> TASK DETAILS
With the images excluded, set down every line of the listing below exactly.

--- ENTRIES PROVIDED ---

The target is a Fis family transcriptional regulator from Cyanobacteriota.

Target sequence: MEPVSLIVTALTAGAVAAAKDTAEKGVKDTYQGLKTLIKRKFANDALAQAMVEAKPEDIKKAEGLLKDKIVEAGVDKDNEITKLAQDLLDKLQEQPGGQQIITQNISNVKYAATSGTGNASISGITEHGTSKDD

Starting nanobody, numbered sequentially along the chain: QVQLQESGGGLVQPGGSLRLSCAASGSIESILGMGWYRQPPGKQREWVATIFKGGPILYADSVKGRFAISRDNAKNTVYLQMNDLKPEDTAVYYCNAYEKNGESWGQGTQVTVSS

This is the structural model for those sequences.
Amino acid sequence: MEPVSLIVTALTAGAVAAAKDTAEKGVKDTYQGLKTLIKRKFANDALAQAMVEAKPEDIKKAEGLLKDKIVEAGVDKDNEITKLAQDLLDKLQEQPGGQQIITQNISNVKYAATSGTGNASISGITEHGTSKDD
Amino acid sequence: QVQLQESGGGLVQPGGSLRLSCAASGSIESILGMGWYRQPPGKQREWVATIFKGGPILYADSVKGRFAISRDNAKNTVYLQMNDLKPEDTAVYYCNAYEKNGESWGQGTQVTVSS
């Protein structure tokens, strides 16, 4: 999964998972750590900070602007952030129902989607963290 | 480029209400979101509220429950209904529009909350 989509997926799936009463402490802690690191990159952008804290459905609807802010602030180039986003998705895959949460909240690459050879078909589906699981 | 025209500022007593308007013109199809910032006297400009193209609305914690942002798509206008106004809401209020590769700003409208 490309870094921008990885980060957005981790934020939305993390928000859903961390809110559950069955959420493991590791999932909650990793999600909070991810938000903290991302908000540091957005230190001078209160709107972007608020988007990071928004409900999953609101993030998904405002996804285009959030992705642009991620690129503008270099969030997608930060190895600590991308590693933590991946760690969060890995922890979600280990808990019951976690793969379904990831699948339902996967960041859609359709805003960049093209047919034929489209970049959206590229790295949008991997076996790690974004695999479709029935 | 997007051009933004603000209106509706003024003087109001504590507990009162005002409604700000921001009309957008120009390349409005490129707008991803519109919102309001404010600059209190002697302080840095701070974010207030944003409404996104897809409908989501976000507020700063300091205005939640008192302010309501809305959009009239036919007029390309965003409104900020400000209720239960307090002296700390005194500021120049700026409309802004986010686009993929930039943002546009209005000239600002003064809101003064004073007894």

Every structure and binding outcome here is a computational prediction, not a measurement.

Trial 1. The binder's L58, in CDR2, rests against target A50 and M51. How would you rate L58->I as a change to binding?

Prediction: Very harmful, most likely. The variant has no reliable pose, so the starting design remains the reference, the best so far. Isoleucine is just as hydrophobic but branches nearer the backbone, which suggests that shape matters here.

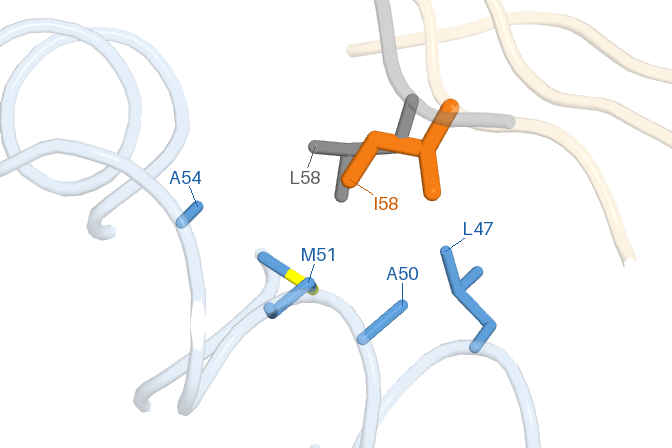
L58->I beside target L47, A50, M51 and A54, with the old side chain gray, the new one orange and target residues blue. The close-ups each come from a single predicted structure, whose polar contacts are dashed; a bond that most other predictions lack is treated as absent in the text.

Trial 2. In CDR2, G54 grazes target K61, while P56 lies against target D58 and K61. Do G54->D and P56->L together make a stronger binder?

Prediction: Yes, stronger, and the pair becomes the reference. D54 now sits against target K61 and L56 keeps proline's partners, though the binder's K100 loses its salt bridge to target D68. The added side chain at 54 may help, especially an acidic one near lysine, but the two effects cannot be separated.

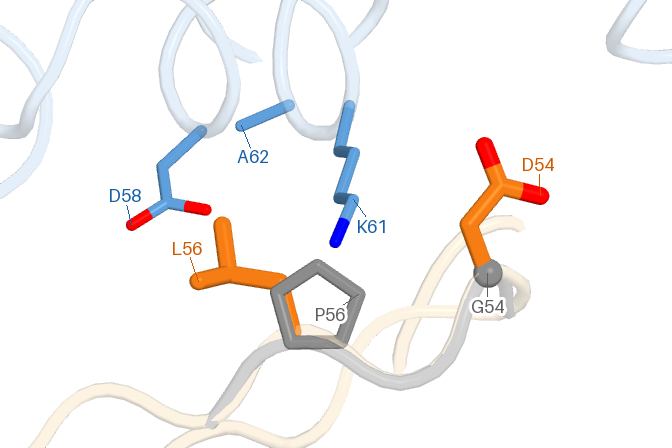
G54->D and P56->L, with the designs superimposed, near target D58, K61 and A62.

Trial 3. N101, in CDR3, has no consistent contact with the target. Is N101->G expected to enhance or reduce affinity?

---

> COMPLETED EXERCISE
The target is a Fis family transcriptional regulator from Cyanobacteriota.

Target sequence: MEPVSLIVTALTAGAVAAAKDTAEKGVKDTYQGLKTLIKRKFANDALAQAMVEAKPEDIKKAEGLLKDKIVEAGVDKDNEITKLAQDLLDKLQEQPGGQQIITQNISNVKYAATSGTGNASISGITEHGTSKDD

Starting nanobody, numbered sequentially along the chain: QVQLQESGGGLVQPGGSLRLSCAASGSIESILGMGWYRQPPGKQREWVATIFKGGPILYADSVKGRFAISRDNAKNTVYLQMNDLKPEDTAVYYCNAYEKNGESWGQGTQVTVSS

This is the structural model for those sequences.
Amino acid sequence: MEPVSLIVTALTAGAVAAAKDTAEKGVKDTYQGLKTLIKRKFANDALAQAMVEAKPEDIKKAEGLLKDKIVEAGVDKDNEITKLAQDLLDKLQEQPGGQQIITQNISNVKYAATSGTGNASISGITEHGTSKDD
Amino acid sequence: QVQLQESGGGLVQPGGSLRLSCAASGSIESILGMGWYRQPPGKQREWVATIFKGGPILYADSVKGRFAISRDNAKNTVYLQMNDLKPEDTAVYYCNAYEKNGESWGQGTQVTVSS
């Protein structure tokens, strides 16, 4: 999964998972750590900070602007952030129902989607963290 | 480029209400979101509220429950209904529009909350 989509997926799936009463402490802690690191990159952008804290459905609807802010602030180039986003998705895959949460909240690459050879078909589906699981 | 025209500022007593308007013109199809910032006297400009193209609305914690942002798509206008106004809401209020590769700003409208 490309870094921008990885980060957005981790934020939305993390928000859903961390809110559950069955959420493991590791999932909650990793999600909070991810938000903290991302908000540091957005230190001078209160709107972007608020988007990071928004409900999953609101993030998904405002996804285009959030992705642009991620690129503008270099969030997608930060190895600590991308590693933590991946760690969060890995922890979600280990808990019951976690793969379904990831699948339902996967960041859609359709805003960049093209047919034929489209970049959206590229790295949008991997076996790690974004695999479709029935 | 997007051009933004603000209106509706003024003087109001504590507990009162005002409604700000921001009309957008120009390349409005490129707008991803519109919102309001404010600059209190002697302080840095701070974010207030944003409404996104897809409908989501976000507020700063300091205005939640008192302010309501809305959009009239036919007029390309965003409104900020400000209720239960307090002296700390005194500021120049700026409309802004986010686009993929930039943002546009209005000239600002003064809101003064004073007894």

Every structure and binding outcome here is a computational prediction, not a measurement.

Trial 1. The binder's L58, in CDR2, rests against target A50 and M51. How would you rate L58->I as a change to binding?

Prediction: Very harmful, most likely. The variant has no reliable pose, so the starting design remains the reference, the best so far. Isoleucine is just as hydrophobic but branches nearer the backbone, which suggests that shape matters here.

L58->I beside target L47, A50, M51 and A54, with the old side chain gray, the new one orange and target residues blue. The close-ups each come from a single predicted structure, whose polar contacts are dashed; a bond that most other predictions lack is treated as absent in the text.

Trial 2. In CDR2, G54 grazes target K61, while P56 lies against target D58 and K61. Do G54->D and P56->L together make a stronger binder?

Prediction: Yes, stronger, and the pair becomes the reference. D54 now sits against target K61 and L56 keeps proline's partners, though the binder's K100 loses its salt bridge to target D68. The added side chain at 54 may help, especially an acidic one near lysine, but the two effects cannot be separated.

G54->D and P56->L, with the designs superimposed, near target D58, K61 and A62.

Trial 3. N101, in CDR3, has no consistent contact with the target. Is N101->G expected to enhance or reduce affinity?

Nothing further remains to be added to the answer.